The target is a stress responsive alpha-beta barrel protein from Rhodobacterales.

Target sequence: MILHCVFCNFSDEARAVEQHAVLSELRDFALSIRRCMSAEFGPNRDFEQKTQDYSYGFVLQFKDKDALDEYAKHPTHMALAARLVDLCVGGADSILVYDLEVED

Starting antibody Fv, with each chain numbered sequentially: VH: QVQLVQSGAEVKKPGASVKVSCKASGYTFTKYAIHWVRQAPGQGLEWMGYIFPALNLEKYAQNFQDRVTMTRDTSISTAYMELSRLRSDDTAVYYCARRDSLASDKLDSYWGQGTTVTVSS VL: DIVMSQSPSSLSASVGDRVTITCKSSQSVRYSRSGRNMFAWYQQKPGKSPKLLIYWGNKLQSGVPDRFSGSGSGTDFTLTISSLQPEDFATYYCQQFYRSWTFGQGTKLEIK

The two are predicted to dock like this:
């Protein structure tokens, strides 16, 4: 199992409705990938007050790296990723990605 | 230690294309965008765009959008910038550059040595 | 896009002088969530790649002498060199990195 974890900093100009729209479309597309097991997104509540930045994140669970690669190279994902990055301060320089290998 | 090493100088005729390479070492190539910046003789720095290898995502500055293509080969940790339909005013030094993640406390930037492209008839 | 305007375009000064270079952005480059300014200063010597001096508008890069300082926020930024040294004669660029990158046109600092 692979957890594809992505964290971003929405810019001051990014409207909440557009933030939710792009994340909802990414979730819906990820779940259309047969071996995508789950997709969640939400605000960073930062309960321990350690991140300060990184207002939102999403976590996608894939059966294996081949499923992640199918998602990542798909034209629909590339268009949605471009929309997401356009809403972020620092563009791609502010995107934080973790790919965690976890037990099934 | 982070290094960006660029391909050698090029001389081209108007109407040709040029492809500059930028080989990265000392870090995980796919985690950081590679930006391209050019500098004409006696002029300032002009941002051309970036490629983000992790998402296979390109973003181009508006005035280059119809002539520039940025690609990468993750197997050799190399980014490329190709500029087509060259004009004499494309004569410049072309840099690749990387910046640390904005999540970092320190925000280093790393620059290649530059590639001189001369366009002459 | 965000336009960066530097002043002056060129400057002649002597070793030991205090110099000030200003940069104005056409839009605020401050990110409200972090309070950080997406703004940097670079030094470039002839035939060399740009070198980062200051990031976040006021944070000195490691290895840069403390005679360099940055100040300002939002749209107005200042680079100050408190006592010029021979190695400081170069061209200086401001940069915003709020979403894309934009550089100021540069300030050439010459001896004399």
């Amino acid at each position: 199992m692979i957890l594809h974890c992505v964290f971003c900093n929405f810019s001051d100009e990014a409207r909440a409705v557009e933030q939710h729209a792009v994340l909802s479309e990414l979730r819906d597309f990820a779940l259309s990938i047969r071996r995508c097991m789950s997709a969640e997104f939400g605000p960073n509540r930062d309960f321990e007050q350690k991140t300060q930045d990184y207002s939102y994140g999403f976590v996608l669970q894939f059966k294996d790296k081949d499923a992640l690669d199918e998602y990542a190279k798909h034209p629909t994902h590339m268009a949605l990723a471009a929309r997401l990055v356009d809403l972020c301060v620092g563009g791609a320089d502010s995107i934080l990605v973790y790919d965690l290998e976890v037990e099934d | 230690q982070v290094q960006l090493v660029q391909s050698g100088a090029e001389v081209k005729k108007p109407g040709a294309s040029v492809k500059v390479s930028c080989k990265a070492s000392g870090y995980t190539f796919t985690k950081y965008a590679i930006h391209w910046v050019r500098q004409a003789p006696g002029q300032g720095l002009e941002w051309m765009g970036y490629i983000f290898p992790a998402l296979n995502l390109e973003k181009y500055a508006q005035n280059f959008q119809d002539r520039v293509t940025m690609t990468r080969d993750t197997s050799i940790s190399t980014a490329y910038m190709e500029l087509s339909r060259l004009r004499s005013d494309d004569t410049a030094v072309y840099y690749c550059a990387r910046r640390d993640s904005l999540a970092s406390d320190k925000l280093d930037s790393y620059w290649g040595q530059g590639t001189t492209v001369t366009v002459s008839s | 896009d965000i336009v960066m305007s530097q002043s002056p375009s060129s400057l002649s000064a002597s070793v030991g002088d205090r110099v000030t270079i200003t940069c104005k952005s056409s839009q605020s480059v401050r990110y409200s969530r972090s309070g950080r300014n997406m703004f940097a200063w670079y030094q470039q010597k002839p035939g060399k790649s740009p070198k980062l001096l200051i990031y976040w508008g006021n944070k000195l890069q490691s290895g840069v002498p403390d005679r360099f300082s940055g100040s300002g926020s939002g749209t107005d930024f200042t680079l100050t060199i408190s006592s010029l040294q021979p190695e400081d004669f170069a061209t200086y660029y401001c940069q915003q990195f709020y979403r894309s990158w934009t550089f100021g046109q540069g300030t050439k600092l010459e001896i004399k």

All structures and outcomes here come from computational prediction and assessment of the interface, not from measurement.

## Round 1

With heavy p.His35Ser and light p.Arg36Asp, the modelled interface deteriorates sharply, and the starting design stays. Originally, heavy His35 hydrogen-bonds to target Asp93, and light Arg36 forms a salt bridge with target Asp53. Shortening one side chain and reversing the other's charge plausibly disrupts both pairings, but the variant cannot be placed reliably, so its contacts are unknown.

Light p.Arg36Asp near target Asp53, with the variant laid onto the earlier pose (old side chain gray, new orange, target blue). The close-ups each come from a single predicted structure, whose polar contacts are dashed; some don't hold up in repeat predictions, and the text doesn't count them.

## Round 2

——

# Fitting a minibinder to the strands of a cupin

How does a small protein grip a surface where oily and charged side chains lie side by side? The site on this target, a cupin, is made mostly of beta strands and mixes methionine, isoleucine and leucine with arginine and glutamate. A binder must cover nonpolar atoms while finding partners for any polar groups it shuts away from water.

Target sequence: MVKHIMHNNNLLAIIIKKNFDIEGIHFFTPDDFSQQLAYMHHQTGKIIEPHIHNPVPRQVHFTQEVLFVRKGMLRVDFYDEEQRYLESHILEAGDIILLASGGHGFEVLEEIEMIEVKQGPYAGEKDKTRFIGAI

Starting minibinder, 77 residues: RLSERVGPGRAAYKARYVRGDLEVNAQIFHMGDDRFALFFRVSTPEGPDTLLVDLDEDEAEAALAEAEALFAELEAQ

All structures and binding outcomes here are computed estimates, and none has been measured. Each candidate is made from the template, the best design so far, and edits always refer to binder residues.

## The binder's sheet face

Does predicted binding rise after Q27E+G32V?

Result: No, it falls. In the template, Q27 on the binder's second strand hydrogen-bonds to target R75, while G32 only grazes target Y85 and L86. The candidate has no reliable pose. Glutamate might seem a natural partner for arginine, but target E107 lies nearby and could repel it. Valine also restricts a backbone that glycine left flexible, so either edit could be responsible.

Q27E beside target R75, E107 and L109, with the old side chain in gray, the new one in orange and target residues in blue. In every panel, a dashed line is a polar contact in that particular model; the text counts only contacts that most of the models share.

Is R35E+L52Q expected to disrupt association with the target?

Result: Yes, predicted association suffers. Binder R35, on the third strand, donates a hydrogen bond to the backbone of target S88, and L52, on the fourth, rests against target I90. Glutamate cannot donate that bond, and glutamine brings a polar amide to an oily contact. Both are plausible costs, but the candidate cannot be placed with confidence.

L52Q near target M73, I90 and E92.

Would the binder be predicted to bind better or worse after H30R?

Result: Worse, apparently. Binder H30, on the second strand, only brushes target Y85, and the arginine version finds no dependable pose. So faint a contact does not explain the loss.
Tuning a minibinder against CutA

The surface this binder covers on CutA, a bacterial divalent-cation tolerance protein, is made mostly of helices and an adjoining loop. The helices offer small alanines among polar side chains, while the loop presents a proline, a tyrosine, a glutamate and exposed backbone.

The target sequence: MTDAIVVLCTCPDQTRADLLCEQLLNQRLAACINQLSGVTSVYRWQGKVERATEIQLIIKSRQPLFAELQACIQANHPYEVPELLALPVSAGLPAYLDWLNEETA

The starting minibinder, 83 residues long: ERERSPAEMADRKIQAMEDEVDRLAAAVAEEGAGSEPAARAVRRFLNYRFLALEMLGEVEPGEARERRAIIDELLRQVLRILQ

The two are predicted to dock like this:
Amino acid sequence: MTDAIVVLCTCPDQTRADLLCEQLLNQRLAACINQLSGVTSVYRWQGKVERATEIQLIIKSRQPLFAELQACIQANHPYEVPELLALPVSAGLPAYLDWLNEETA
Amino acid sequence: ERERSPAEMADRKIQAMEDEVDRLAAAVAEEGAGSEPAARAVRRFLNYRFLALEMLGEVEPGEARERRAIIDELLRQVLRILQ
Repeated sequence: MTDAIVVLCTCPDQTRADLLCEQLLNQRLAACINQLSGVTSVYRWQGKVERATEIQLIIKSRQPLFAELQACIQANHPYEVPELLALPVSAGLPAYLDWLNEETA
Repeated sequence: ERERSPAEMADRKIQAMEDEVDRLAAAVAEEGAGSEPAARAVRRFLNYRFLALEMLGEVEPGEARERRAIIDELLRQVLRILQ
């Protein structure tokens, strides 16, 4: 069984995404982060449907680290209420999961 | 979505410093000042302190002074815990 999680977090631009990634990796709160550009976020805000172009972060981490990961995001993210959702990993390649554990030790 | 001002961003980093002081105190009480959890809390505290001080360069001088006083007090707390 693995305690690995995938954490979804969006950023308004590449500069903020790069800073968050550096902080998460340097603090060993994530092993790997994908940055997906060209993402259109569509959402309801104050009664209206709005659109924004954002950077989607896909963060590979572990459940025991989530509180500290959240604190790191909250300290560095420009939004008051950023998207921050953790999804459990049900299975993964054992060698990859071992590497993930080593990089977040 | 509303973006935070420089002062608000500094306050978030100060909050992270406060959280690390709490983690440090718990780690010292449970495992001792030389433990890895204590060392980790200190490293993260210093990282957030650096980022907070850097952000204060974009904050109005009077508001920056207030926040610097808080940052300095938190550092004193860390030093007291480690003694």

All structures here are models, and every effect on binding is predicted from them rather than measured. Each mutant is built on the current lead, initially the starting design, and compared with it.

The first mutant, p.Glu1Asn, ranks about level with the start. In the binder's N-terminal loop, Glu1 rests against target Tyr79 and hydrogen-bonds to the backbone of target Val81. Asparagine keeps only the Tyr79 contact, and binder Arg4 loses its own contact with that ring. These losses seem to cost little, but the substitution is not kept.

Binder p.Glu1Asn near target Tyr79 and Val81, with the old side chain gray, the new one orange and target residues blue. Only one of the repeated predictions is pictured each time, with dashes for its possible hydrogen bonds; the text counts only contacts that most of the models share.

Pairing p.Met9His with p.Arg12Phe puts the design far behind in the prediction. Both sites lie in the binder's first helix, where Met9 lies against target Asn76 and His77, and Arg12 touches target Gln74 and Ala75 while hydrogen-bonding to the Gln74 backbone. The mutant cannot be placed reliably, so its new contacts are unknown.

——

**ACTIVITY**:
Once you find the line with "Starting minibinder, 77" above, print it and every line after it up to and including the line with "All structures and binding", exactly as written and nothing else.

**RESPONSE AREA**:
Starting minibinder, 77 residues: RLSERVGPGRAAYKARYVRGDLEVNAQIFHMGDDRFALFFRVSTPEGPDTLLVDLDEDEAEAALAEAEALFAELEAQ

All structures and binding outcomes here are computed estimates, and none has been measured. Each candidate is made from the template, the best design so far, and edits always refer to binder residues.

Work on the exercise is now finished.